--- Working data ---

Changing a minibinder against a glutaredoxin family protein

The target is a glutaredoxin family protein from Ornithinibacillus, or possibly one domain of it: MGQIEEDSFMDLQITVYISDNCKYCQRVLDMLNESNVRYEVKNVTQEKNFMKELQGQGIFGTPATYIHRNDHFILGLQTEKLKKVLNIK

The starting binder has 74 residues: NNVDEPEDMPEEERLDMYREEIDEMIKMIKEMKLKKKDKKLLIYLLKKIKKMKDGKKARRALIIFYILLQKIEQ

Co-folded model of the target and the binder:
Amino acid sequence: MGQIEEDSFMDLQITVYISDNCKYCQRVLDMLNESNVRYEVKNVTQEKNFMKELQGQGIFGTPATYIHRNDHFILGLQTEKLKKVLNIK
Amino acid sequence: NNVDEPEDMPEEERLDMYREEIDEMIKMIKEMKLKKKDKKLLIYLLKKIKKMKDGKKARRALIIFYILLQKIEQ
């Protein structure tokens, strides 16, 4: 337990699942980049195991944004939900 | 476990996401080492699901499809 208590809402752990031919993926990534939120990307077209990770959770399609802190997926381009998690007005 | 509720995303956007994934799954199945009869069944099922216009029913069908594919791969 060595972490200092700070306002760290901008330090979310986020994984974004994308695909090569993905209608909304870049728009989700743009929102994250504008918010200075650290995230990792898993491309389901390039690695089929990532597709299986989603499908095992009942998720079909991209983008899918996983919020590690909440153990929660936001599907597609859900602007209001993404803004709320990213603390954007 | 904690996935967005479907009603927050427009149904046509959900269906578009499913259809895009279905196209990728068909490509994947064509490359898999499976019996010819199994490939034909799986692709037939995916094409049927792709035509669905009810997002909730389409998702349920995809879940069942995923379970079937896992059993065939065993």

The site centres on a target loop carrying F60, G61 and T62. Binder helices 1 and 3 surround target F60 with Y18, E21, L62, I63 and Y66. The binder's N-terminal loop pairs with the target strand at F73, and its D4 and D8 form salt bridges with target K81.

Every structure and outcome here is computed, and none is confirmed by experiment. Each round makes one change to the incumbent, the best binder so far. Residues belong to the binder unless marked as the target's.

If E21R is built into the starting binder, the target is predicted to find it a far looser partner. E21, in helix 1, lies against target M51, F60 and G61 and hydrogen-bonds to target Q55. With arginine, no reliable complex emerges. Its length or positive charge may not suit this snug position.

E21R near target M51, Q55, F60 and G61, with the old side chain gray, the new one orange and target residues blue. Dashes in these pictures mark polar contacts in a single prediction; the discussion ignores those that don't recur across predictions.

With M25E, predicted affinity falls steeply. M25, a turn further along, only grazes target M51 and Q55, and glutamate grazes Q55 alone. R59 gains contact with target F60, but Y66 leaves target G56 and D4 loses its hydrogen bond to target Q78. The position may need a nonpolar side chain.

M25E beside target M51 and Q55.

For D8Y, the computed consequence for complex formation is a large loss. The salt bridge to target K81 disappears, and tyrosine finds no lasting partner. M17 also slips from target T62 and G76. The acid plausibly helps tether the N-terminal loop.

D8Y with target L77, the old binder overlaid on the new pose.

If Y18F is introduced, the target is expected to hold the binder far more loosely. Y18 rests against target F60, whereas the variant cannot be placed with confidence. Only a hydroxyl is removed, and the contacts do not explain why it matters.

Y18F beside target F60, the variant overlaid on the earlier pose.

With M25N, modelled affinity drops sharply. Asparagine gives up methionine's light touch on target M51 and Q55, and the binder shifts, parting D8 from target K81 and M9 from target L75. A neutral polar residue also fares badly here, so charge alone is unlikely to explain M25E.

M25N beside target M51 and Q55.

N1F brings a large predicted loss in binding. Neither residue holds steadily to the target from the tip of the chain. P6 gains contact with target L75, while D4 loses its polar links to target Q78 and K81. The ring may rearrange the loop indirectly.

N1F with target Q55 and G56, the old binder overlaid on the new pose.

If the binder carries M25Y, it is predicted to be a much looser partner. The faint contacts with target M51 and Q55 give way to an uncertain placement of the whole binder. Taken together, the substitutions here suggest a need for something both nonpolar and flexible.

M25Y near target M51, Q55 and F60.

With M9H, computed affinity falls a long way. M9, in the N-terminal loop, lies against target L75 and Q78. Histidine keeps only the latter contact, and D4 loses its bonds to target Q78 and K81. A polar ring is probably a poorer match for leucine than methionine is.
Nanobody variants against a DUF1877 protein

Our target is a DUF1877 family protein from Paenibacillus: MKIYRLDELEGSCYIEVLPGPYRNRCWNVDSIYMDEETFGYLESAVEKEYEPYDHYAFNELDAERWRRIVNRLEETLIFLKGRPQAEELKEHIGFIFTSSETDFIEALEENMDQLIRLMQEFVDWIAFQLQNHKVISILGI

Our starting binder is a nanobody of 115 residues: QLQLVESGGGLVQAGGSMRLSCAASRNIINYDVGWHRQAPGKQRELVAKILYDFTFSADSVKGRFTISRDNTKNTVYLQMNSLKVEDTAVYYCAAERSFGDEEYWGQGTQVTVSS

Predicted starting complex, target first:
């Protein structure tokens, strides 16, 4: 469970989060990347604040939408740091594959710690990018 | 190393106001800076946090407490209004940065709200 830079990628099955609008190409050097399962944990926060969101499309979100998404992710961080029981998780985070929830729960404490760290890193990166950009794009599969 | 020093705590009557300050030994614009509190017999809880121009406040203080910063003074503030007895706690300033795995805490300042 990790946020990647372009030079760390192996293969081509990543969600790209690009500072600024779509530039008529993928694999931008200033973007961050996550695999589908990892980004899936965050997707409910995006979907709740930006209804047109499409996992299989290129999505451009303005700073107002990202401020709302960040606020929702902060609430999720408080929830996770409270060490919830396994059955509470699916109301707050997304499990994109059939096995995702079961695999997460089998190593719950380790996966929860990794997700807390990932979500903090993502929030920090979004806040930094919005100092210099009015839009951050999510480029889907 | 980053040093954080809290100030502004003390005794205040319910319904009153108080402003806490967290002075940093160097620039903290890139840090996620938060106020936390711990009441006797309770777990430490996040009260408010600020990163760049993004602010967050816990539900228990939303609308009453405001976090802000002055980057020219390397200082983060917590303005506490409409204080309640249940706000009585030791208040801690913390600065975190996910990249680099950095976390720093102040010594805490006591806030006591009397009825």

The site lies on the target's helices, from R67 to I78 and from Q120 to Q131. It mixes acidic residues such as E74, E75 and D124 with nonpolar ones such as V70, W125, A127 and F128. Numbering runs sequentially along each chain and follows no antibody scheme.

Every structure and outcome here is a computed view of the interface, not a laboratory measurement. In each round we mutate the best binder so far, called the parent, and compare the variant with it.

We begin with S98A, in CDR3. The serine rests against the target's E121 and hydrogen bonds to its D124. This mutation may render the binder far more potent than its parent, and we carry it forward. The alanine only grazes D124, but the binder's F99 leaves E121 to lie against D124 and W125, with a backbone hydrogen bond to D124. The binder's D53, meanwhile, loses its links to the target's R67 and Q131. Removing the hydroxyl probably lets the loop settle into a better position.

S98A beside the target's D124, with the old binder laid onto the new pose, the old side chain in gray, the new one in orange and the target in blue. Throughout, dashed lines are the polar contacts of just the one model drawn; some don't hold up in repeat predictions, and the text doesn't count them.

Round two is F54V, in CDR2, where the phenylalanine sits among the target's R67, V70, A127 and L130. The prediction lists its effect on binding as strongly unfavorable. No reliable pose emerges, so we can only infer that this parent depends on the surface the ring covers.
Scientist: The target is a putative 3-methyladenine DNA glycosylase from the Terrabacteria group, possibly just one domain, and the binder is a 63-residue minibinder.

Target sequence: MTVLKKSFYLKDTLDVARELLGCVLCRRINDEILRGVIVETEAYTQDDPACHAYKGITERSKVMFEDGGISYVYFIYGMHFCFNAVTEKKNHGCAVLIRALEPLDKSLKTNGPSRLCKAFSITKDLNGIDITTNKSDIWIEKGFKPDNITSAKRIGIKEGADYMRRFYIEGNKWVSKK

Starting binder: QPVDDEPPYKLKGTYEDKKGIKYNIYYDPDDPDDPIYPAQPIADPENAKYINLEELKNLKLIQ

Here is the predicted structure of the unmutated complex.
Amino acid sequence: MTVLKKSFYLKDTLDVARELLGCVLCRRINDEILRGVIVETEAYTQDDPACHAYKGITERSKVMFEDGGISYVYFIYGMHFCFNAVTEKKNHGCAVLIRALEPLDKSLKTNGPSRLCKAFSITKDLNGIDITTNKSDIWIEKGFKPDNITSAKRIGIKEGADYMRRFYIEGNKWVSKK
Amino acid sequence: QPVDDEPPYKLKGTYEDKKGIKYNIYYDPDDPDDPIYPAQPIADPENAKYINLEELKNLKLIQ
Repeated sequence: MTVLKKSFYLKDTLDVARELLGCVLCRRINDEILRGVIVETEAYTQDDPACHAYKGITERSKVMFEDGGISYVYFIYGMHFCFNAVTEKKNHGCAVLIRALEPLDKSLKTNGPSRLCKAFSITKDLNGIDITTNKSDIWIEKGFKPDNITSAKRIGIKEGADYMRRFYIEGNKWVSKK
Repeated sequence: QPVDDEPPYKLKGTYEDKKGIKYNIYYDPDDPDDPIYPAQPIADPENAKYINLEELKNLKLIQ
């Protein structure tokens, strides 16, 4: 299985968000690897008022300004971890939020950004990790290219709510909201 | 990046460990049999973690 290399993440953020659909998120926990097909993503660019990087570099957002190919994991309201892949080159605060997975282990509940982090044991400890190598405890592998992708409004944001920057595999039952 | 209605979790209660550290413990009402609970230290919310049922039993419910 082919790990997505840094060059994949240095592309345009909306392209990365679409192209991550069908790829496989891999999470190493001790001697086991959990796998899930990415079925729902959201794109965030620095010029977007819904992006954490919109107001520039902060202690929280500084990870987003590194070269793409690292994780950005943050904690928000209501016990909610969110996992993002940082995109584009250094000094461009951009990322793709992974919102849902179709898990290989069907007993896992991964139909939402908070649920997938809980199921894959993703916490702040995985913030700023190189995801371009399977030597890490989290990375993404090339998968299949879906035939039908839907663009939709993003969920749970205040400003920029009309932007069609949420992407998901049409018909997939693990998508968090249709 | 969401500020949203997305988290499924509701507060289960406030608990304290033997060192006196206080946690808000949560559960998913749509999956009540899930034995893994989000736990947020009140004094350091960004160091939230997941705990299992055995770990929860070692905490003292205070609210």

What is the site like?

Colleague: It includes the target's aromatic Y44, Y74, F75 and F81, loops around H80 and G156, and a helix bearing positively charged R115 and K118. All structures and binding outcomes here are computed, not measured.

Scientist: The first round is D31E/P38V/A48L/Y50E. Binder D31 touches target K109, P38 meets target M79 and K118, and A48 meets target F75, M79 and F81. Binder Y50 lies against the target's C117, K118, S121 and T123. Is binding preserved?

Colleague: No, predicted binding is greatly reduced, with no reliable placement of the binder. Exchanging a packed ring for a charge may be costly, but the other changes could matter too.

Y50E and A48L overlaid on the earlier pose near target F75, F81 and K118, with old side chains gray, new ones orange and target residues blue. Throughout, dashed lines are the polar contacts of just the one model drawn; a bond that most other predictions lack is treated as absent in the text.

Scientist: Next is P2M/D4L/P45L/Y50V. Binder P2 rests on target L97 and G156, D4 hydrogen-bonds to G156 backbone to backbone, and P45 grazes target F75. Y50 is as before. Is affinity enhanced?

---

## Task requirements
Note each line of the entries that has "loses" in it, and copy those lines.

## Exercise response
With M25E, predicted affinity falls steeply. M25, a turn further along, only grazes target M51 and Q55, and glutamate grazes Q55 alone. R59 gains contact with target F60, but Y66 leaves target G56 and D4 loses its hydrogen bond to target Q78. The position may need a nonpolar side chain.
N1F brings a large predicted loss in binding. Neither residue holds steadily to the target from the tip of the chain. P6 gains contact with target L75, while D4 loses its polar links to target Q78 and K81. The ring may rearrange the loop indirectly.
With M9H, computed affinity falls a long way. M9, in the N-terminal loop, lies against target L75 and Q78. Histidine keeps only the latter contact, and D4 loses its bonds to target Q78 and K81. A polar ring is probably a poorer match for leucine than methionine is.
We begin with S98A, in CDR3. The serine rests against the target's E121 and hydrogen bonds to its D124. This mutation may render the binder far more potent than its parent, and we carry it forward. The alanine only grazes D124, but the binder's F99 leaves E121 to lie against D124 and W125, with a backbone hydrogen bond to D124. The binder's D53, meanwhile, loses its links to the target's R67 and Q131. Removing the hydroxyl probably lets the loop settle into a better position.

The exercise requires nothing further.